On point… I pulled back and moved on. I’m not going back I’m moving forward. He should’ve treated me better. Period. I stand on that. Thank you Mercy. ❤️ (you’re glowing🥰🥰)
Ohh nooo, I am literally a neighbor with 1 and live in the same suburb as the other 1 and I’ve already released them and I chose me. Thanks beautiful sister, ❤️😇
Wow Mercy! This ones like you read it just for me. We work for the same company so we pass each other regularly! I’m not trying to punish him, it sucks for me too!! But I have to protect myself! Being with someone who refuses to see the extent someone has gone with their efforts to keep us apart and continues to walk right into it is leaving myself wide open for fuckery! I’m not mad at him, but I can’t do it.

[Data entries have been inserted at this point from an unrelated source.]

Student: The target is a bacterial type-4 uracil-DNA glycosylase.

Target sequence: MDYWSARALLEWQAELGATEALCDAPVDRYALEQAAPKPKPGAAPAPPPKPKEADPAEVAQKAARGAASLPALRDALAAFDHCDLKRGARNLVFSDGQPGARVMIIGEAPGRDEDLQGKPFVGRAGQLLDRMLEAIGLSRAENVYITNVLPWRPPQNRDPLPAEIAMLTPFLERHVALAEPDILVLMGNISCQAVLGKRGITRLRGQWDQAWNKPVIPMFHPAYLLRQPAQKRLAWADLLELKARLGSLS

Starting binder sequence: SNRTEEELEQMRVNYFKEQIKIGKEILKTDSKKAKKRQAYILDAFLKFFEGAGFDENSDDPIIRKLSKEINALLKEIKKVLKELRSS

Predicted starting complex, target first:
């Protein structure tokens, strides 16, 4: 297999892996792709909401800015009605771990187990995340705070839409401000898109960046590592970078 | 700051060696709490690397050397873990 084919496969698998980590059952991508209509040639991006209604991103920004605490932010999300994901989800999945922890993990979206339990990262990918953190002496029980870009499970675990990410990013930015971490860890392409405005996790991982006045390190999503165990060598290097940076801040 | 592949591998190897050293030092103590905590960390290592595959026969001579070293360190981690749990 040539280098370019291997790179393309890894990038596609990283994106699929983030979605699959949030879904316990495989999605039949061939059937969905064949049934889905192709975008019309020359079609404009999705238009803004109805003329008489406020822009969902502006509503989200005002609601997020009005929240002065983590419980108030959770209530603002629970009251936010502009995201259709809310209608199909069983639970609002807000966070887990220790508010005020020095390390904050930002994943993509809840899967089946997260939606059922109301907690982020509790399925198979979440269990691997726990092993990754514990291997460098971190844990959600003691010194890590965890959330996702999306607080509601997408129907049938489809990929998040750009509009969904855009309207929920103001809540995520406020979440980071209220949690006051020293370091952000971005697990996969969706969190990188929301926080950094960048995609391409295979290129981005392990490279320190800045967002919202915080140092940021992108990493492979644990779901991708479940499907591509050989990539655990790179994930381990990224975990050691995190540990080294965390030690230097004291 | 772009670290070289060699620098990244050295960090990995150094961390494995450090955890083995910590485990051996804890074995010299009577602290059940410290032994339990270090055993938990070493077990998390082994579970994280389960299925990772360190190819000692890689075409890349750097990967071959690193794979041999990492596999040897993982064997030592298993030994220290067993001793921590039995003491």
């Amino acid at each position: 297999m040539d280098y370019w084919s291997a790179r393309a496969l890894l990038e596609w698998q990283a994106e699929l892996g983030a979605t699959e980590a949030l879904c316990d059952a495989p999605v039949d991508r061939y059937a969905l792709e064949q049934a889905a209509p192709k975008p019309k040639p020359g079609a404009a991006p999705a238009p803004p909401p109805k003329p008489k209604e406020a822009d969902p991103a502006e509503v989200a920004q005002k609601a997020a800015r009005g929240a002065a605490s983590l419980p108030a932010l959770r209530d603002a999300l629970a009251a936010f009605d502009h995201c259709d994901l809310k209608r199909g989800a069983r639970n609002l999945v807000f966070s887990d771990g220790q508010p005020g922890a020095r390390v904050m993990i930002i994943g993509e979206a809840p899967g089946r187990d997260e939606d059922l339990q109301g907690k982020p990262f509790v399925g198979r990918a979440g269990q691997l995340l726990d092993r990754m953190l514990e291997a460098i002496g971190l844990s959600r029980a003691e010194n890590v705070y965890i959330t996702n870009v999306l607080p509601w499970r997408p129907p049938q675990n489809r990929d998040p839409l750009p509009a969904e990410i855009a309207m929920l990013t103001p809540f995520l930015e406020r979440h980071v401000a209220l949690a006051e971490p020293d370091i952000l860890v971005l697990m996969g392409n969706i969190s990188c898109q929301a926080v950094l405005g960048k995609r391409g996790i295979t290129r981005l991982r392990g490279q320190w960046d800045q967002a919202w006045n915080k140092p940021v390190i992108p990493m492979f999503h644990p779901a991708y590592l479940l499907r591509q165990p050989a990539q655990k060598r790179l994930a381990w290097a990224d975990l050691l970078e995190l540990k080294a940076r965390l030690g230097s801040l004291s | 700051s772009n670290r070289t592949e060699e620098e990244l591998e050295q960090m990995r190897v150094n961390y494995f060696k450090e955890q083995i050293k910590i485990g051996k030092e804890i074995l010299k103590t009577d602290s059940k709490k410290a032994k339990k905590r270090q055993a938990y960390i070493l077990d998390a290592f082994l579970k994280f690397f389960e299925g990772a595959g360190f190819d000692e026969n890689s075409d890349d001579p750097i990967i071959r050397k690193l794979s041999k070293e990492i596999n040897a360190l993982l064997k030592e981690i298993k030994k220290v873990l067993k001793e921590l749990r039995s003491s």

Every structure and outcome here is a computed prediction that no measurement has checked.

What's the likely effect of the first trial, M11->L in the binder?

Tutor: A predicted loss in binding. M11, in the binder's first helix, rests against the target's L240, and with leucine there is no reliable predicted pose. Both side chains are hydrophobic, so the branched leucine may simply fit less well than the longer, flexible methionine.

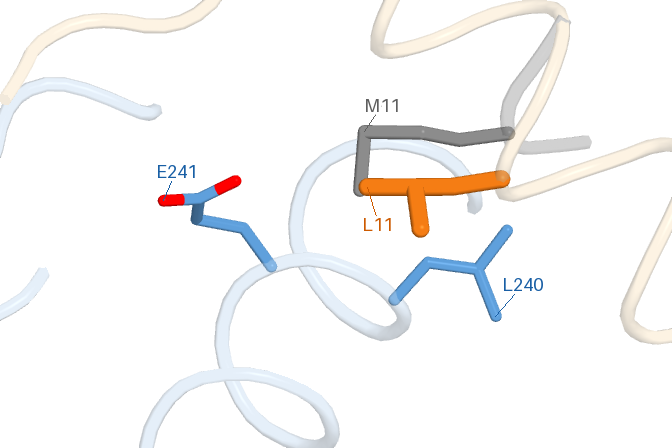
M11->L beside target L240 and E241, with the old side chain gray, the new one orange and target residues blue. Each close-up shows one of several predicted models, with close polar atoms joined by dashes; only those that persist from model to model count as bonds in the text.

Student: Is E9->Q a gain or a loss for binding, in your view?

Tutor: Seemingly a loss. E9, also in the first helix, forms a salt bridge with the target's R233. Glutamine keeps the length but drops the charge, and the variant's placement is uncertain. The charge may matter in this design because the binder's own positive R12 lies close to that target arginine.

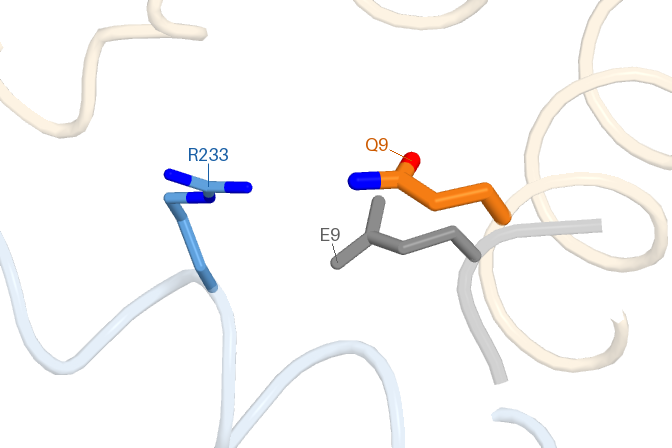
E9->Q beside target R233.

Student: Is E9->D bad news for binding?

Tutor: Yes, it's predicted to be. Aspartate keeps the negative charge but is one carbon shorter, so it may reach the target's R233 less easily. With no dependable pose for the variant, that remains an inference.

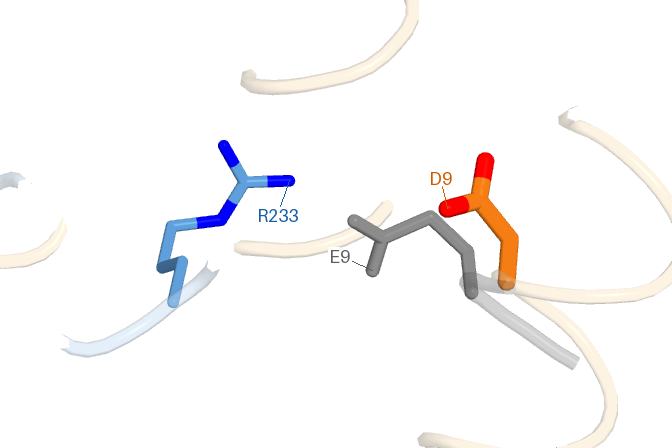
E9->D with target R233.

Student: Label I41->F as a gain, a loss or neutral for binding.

dam this is so on point. I cut my husband off a while back. we live in the same house but stay in different rooms. I pulled my energy back due to his disagreeable energy. he's always turning every convo into an argument even though I'm right 99% of the time. it's like he argues on purpose just to F with me. he's very narcissistic with an inflated ego. i think my intelligence and spirituality really gets under his skin. there was definitely some honesty. i told him I'm not in love with him anymore. there's no connection emotionally or physically. he's always trying to hang out with me now but I'm not feeling it. he is so draining and annoying i just lock myself in my room and try to avoid him as much as possible. there is definitely no sex going on even though he's always begging me for it. I'm just not interested.